Records from a dataset
────────────────────

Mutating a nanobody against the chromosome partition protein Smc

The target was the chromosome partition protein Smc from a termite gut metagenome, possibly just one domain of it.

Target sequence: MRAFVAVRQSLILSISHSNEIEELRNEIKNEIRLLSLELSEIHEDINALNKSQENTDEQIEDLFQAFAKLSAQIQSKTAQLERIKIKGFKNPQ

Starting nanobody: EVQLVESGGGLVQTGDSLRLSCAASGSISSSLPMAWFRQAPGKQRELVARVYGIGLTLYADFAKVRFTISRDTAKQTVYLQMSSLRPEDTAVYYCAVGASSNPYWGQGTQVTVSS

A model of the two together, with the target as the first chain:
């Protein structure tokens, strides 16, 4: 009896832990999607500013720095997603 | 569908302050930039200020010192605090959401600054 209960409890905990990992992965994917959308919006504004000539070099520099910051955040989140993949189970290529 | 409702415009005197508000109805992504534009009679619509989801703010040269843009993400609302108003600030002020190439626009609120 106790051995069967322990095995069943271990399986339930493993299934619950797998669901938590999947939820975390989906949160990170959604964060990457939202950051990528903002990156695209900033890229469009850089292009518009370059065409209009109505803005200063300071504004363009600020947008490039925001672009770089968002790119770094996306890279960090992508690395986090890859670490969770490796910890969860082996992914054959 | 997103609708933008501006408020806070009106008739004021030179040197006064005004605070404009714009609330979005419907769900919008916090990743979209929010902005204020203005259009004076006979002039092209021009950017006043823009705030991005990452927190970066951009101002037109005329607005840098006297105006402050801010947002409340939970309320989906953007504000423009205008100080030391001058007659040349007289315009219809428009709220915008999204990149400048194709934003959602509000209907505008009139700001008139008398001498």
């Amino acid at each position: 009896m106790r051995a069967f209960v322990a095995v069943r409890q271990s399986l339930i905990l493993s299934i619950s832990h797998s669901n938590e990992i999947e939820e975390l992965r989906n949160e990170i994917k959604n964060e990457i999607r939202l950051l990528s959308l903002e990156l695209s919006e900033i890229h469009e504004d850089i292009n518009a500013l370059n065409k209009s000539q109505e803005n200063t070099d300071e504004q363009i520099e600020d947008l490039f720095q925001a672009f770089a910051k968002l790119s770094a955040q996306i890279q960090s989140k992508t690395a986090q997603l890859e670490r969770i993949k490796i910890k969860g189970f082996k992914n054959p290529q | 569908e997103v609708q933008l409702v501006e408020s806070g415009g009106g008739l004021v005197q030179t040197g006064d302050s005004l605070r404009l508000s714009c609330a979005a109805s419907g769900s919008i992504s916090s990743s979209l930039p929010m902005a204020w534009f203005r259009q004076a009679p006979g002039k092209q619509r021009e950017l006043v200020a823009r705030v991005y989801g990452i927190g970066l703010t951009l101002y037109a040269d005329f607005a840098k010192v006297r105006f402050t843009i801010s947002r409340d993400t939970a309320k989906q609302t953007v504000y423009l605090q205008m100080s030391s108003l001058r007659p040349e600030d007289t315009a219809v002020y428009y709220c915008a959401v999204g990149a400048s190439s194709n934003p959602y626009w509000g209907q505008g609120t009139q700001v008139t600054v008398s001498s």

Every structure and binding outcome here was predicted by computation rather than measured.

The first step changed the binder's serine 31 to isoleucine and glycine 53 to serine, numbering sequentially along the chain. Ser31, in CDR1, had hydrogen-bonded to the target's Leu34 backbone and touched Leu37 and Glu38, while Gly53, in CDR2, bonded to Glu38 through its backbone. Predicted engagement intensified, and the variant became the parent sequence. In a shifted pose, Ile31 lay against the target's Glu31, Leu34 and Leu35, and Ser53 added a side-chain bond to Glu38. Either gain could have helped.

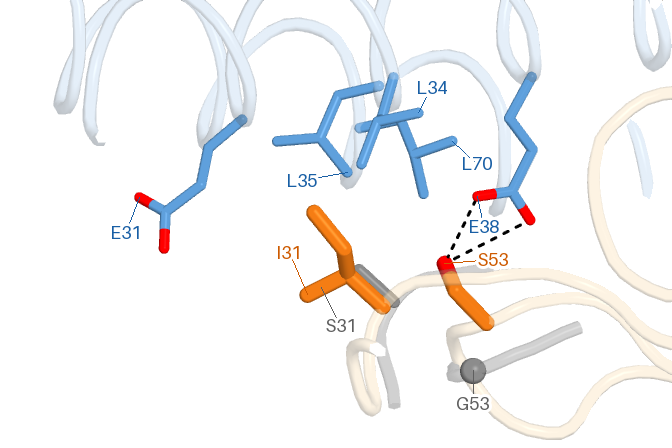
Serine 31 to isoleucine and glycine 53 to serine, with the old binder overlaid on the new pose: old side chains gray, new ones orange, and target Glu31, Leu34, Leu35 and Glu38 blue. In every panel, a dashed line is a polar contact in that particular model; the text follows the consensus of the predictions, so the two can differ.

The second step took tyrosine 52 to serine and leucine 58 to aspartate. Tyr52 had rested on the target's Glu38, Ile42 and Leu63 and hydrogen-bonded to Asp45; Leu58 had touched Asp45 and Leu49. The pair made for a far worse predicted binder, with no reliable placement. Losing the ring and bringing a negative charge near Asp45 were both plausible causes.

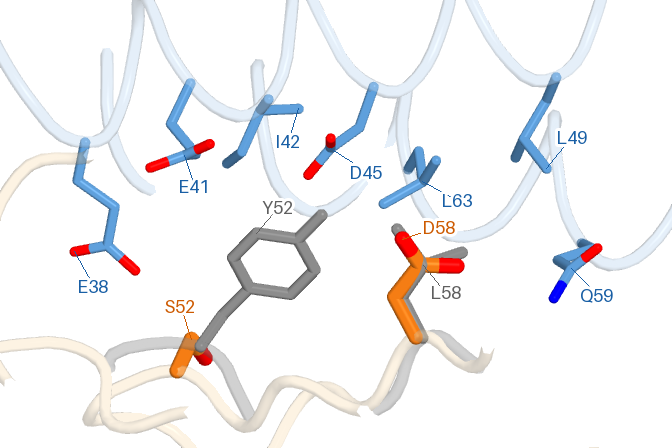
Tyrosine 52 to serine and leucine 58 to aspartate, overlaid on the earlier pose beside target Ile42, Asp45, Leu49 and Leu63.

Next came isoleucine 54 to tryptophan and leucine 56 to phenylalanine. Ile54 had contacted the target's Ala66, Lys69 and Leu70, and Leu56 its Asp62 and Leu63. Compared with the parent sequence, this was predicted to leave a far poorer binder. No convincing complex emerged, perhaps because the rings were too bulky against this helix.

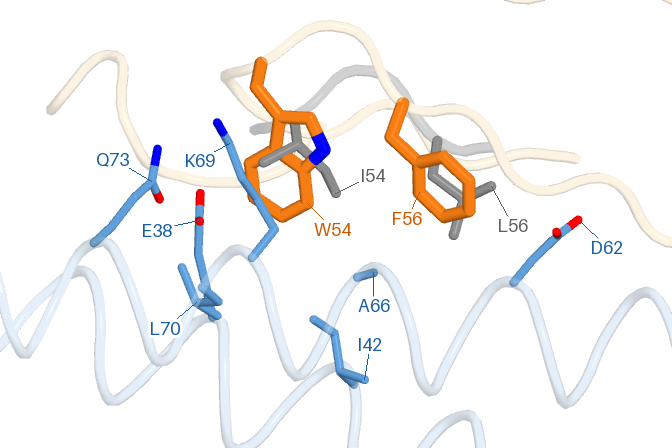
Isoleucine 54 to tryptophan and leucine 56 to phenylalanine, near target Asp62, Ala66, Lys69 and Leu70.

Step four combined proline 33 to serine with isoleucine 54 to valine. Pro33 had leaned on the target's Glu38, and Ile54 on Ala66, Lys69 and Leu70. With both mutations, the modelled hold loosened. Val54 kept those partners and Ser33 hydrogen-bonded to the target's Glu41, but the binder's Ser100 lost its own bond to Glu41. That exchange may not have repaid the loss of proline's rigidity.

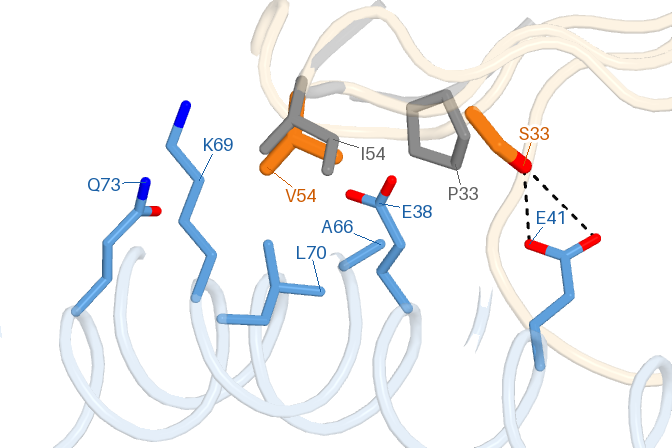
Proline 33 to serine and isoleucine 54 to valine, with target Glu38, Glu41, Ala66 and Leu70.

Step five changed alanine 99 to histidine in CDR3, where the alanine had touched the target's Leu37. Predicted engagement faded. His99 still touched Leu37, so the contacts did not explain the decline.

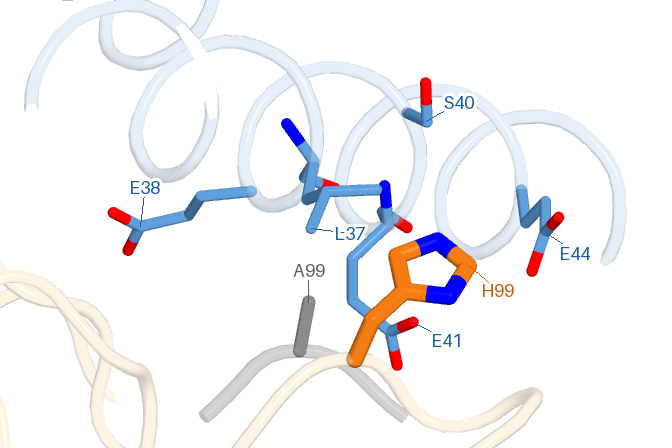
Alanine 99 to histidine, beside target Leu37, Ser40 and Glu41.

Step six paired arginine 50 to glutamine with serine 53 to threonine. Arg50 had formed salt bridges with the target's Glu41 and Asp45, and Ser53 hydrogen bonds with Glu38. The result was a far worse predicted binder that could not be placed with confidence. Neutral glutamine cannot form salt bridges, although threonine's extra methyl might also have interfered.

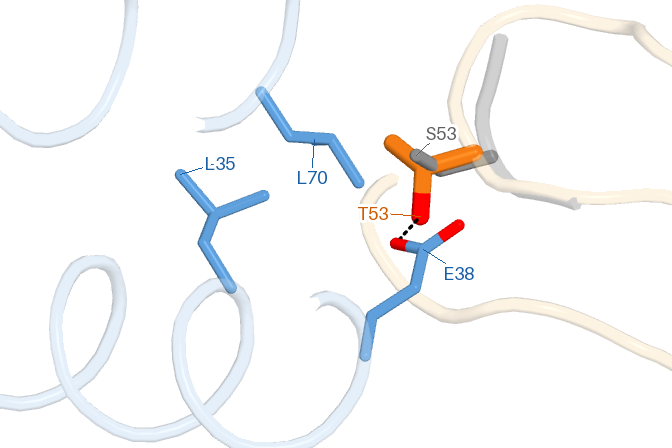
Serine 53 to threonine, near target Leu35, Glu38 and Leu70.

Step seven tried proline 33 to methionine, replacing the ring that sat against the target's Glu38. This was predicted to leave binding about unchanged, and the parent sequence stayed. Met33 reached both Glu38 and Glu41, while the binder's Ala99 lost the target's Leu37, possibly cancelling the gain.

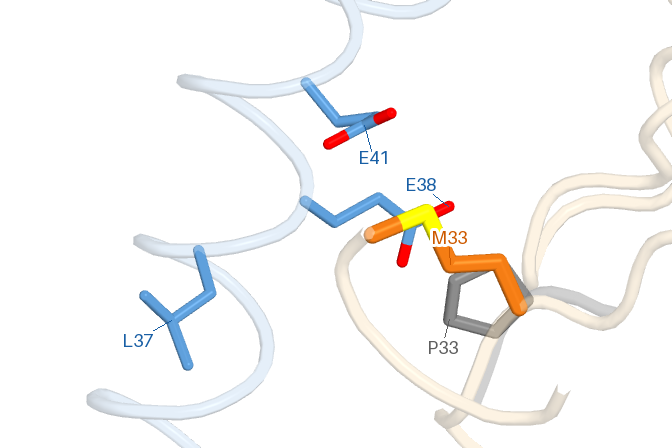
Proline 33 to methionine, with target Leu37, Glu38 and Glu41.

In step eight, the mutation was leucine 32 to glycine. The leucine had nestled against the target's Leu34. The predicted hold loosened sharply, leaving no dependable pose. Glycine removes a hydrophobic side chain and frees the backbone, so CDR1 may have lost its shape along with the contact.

────────────────────

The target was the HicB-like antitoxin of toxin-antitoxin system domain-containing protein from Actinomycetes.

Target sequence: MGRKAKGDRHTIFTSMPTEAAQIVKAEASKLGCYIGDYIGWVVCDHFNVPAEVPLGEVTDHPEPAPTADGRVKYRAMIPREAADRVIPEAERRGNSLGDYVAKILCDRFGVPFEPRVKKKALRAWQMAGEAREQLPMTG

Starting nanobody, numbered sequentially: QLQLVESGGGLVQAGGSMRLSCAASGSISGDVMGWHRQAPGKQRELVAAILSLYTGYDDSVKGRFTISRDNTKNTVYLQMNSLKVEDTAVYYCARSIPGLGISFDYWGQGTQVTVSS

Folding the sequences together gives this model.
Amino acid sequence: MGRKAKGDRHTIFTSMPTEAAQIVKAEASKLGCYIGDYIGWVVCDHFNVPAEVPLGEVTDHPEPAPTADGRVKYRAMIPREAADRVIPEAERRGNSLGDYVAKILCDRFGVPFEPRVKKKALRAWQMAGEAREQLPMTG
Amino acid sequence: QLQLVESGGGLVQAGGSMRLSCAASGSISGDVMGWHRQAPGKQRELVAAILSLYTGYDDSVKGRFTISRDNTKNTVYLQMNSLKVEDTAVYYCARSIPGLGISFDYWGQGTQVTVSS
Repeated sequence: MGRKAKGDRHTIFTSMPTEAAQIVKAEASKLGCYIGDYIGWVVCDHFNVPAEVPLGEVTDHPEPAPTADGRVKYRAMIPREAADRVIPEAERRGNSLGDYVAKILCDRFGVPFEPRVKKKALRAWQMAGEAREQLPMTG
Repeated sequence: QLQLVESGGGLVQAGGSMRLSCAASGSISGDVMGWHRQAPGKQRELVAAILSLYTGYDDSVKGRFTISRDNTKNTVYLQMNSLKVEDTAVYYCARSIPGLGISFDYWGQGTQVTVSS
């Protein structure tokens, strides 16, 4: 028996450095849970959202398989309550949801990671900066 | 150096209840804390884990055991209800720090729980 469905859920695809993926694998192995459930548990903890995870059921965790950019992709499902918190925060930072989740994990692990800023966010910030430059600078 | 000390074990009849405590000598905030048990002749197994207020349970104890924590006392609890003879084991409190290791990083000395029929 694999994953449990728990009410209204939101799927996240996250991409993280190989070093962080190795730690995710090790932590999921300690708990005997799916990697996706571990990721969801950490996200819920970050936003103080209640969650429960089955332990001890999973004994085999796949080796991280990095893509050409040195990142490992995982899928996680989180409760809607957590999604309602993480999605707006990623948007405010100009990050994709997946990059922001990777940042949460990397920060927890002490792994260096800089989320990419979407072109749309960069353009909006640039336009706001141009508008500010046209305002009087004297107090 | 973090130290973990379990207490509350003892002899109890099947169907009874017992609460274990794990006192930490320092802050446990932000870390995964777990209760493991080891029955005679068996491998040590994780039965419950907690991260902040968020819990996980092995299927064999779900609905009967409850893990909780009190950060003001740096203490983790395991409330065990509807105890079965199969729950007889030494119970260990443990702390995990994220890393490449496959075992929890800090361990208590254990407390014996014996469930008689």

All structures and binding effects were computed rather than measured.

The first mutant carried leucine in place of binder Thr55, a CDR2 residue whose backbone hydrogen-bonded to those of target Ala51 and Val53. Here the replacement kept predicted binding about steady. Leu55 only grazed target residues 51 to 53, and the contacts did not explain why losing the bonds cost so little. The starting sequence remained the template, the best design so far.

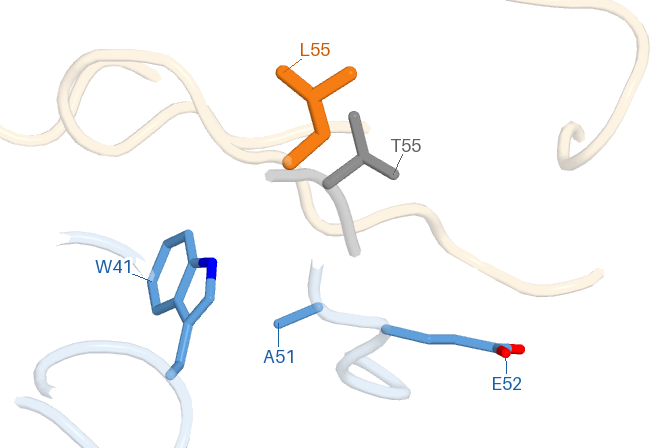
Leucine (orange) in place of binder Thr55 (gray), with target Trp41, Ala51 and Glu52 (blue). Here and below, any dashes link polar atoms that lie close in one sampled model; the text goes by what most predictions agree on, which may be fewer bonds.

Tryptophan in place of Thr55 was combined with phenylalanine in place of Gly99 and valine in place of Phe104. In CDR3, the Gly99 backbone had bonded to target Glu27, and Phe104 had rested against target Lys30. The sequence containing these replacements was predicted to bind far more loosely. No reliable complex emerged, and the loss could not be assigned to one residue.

────────────────────

→ What to do:
Taking the entries above, copy word for word the lines from the one with "Step seven tried" up to and including the one with "Proline 33 to methionine, with", without any picture.

→ Output below:
Step seven tried proline 33 to methionine, replacing the ring that sat against the target's Glu38. This was predicted to leave binding about unchanged, and the parent sequence stayed. Met33 reached both Glu38 and Glu41, while the binder's Ala99 lost the target's Leu37, possibly cancelling the gain.

Proline 33 to methionine, with target Leu37, Glu38 and Glu41.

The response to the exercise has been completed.